Глава 8
Бросьте десять центов…
Шелушатся луково
Смятые рубли,
Было счастье – мука ли —
Смолчи, не говори…
А. Молокин. Стареющий хиппи
Вы думаете, что рынок – это просто такое место, где одни продают, а другие покупают? Ошибаетесь! Точнее, может быть, во всяких там столицах так оно и есть, а вот в провинции рынок – это место, где торгуют почти все. Кто-то торгует мясом, кто-то штанами или носками, а кто-то собственным рылом, хотя это довольно грубо сказано, но в принципе точно. Торговать рылом – это значит «людей посмотреть и себя показать», а где в маленьком провинциальном городке можно это осуществить? Правильно, на рынке, потому что других подходящих мест либо нет, либо они недоступны по материальным и прочим соображениям. Поэтому на рынке можно встретить длинноногих дамочек в платьях типа «Коктейль» – на местный лад, конечно, но с большой претензией на шик – и на высоченных, как у Тины Тернер, каблуках.
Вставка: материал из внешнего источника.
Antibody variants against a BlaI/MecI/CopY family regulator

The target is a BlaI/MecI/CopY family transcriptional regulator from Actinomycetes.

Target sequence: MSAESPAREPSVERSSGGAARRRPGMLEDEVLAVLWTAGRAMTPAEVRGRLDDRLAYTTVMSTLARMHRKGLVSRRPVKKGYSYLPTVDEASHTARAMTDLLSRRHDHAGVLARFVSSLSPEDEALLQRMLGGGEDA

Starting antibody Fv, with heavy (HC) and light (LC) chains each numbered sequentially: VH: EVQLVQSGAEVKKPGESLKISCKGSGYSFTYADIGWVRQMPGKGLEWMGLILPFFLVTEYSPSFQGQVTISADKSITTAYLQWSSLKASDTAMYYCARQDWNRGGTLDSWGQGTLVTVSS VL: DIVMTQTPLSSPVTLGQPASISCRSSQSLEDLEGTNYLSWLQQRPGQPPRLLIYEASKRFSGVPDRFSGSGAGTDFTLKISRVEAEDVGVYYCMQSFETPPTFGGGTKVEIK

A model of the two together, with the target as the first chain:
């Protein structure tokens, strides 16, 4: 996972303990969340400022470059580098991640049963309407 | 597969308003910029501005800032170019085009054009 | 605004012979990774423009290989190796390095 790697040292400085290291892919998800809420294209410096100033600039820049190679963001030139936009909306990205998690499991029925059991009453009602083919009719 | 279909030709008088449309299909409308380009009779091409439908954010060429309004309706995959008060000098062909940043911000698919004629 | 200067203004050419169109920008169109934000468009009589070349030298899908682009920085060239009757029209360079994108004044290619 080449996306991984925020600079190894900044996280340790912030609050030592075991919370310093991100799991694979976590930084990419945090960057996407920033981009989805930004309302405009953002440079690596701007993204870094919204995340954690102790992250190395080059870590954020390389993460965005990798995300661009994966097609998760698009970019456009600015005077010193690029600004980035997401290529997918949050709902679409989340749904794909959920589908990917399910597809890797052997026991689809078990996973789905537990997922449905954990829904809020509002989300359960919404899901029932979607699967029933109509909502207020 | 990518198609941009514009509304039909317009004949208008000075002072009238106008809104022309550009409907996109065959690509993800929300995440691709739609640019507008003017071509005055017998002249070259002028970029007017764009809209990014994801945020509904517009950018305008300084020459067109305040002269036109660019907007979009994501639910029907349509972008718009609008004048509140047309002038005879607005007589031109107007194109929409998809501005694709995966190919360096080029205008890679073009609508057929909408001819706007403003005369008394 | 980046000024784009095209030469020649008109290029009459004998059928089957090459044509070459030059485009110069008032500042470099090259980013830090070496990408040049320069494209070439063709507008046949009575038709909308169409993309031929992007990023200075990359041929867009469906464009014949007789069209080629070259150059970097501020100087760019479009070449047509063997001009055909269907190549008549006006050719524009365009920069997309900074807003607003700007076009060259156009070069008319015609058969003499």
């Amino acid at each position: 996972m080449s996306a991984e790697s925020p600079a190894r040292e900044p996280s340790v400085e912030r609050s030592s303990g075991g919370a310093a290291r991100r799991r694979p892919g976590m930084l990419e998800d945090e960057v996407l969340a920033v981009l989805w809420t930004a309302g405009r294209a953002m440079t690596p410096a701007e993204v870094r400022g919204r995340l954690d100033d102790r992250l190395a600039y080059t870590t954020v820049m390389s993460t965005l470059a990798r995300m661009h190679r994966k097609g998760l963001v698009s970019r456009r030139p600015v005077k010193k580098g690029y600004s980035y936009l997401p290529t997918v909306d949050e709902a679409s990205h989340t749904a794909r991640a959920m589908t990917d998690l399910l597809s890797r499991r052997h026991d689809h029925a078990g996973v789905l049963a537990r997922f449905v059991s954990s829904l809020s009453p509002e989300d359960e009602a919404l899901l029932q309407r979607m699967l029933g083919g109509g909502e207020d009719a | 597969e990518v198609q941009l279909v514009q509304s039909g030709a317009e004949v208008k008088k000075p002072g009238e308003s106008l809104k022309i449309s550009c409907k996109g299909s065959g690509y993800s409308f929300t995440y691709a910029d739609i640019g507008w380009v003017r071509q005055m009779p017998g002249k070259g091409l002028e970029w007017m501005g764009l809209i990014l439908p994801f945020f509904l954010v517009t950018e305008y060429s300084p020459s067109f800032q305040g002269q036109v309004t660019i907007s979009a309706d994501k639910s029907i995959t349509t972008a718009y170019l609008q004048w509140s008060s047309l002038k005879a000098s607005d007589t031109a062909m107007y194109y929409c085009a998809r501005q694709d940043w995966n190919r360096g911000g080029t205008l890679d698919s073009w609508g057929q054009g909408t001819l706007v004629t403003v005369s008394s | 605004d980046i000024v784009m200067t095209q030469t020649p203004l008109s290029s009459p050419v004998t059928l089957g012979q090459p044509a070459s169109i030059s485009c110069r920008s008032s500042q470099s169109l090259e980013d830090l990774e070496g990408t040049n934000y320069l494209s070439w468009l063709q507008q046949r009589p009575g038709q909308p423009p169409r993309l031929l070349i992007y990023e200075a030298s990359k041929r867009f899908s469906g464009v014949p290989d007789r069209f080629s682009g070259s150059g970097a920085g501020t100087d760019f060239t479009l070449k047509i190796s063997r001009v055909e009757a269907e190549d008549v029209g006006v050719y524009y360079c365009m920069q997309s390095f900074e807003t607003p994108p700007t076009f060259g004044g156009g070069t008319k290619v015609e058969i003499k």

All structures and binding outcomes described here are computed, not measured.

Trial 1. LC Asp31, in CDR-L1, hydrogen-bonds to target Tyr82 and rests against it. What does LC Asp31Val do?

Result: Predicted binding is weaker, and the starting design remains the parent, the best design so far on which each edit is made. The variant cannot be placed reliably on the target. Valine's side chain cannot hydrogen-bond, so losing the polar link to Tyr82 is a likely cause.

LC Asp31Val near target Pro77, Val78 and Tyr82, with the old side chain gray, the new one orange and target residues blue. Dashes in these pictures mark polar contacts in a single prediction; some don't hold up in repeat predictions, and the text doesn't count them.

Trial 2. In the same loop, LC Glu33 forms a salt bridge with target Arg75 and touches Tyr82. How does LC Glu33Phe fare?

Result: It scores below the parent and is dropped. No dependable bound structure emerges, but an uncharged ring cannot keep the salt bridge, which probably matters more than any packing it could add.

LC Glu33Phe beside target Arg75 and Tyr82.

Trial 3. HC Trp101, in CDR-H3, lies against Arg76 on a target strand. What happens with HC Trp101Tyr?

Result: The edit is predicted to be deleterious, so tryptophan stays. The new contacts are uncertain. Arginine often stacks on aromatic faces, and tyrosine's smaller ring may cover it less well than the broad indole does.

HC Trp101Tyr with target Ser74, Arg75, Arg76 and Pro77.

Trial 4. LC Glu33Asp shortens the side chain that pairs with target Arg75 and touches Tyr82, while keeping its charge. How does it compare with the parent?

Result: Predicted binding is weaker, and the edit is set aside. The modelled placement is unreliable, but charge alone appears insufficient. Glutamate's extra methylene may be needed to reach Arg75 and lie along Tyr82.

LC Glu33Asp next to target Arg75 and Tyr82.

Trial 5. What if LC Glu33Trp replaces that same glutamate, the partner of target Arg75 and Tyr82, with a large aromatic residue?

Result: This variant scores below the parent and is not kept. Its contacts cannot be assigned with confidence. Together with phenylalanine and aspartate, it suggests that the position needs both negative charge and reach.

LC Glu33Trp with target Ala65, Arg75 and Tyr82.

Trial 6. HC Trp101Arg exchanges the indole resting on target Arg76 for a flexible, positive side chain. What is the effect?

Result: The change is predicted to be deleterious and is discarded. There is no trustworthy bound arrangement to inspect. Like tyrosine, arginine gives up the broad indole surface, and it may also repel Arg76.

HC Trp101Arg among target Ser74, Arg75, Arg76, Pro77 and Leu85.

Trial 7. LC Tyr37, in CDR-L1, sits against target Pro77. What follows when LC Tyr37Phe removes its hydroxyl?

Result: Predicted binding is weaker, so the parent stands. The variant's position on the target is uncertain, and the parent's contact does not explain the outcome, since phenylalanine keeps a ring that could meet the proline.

При дамочках имеются разнокалиберные мужья и бойфренды. Мужья, как правило, следуют за своими женами в кильватере и отягощены многочисленными пакетами, физиономии у них весьма озабоченные. Хотя главная их забота – оторваться от дражайшей супруги хоть на пяток минут, чтобы пропустить стаканчик паленой водки в местной забегаловке. А бойфренды – те режут рыночную толпу перед своими подружками, словно ледоколы какие, между делом демонстрируя свободу, то есть оценивающе разглядывая встречных и поперечных женщин, расплачиваются, демонстративно доставая деньги из широких штанин и так же небрежно сгребая сдачу в карманы.
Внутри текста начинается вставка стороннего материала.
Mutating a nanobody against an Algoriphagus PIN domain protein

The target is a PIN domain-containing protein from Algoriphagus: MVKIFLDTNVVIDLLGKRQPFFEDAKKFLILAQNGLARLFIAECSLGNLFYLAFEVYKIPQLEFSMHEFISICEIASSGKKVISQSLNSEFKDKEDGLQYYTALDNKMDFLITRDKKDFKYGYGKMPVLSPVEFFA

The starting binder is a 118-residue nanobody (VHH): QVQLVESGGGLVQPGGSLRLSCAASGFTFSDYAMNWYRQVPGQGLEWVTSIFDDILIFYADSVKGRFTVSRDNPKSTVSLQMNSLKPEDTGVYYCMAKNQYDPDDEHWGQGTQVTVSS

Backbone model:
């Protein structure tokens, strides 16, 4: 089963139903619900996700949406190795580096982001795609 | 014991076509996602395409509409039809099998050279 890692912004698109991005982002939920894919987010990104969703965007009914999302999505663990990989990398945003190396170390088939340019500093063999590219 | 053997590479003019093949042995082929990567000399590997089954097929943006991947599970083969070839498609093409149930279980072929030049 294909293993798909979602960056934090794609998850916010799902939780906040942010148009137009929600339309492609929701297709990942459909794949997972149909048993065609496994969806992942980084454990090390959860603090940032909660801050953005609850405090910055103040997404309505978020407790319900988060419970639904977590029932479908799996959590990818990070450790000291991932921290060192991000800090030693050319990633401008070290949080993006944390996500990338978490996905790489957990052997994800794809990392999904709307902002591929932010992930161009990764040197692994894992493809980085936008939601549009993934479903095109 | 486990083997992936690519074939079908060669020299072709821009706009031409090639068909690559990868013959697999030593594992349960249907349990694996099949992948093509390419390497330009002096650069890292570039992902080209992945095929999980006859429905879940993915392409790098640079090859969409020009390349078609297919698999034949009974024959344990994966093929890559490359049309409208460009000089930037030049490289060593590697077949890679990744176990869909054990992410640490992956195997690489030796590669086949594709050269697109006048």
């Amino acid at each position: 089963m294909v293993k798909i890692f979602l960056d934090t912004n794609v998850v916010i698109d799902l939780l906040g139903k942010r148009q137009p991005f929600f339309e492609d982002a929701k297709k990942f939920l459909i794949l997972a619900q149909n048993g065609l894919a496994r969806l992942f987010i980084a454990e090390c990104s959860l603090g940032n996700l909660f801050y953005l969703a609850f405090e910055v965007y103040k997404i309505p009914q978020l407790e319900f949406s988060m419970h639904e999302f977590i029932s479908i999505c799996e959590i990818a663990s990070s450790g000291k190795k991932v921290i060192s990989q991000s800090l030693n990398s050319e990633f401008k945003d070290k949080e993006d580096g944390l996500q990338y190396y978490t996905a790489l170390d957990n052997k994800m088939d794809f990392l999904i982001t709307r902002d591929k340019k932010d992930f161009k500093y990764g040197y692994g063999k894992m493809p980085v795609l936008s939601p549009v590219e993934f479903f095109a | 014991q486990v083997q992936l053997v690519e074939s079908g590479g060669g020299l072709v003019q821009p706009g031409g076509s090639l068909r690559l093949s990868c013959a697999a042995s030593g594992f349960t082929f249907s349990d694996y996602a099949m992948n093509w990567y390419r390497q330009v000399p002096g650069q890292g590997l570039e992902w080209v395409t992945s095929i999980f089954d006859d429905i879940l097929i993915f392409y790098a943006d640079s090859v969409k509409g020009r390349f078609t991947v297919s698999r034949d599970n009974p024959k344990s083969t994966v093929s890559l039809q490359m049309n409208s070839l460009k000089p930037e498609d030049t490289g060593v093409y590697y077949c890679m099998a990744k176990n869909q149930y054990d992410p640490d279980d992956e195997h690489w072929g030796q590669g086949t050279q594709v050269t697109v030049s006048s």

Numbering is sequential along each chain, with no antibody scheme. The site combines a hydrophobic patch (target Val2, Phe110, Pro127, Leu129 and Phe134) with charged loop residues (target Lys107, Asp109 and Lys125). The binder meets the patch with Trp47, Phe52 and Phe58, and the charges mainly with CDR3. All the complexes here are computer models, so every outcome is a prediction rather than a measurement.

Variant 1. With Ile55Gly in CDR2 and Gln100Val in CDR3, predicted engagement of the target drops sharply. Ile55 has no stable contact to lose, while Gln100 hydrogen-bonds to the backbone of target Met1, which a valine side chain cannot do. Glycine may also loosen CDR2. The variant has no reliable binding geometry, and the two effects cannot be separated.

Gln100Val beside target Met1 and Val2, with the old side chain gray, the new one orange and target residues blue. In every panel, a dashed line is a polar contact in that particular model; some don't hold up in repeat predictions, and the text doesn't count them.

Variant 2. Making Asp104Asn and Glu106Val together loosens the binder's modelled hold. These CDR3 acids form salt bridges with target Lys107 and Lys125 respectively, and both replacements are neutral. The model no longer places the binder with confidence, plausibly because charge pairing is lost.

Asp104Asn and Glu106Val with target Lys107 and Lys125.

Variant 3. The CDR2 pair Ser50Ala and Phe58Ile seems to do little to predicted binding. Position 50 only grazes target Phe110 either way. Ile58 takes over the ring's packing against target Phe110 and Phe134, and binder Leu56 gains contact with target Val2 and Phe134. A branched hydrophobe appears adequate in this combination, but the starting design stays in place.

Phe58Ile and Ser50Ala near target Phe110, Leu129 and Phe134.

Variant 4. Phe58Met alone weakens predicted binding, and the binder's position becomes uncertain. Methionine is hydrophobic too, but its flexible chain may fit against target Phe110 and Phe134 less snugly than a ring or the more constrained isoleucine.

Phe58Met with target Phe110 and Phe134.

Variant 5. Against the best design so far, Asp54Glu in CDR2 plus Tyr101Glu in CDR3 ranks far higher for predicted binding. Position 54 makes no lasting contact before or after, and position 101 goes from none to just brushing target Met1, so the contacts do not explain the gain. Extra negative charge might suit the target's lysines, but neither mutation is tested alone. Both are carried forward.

Провинциальные рынки одинаковы во всех Россиях.
Сюда по выходным приходят целыми семьями, с бабушками и дедушками, с детишками в колясках. Получается этакий семейный «выход в свет». Какое удовольствие можно получить таким образом – честное слово, не знаю, но ведь получают.
И только небольшую часть рыночной публики составляют профессиональные покупатели, вернее, покупательницы, а именно – бодрые, чрезвычайно подвижные бабуси с накрашенными сухими губками, вечно перегораживающие своими крупногабаритными задницами и без того узкие проходы меж рядами. Для них рынок – это и клуб по интересам, и информационный центр, и, опять же, место самоутверждения.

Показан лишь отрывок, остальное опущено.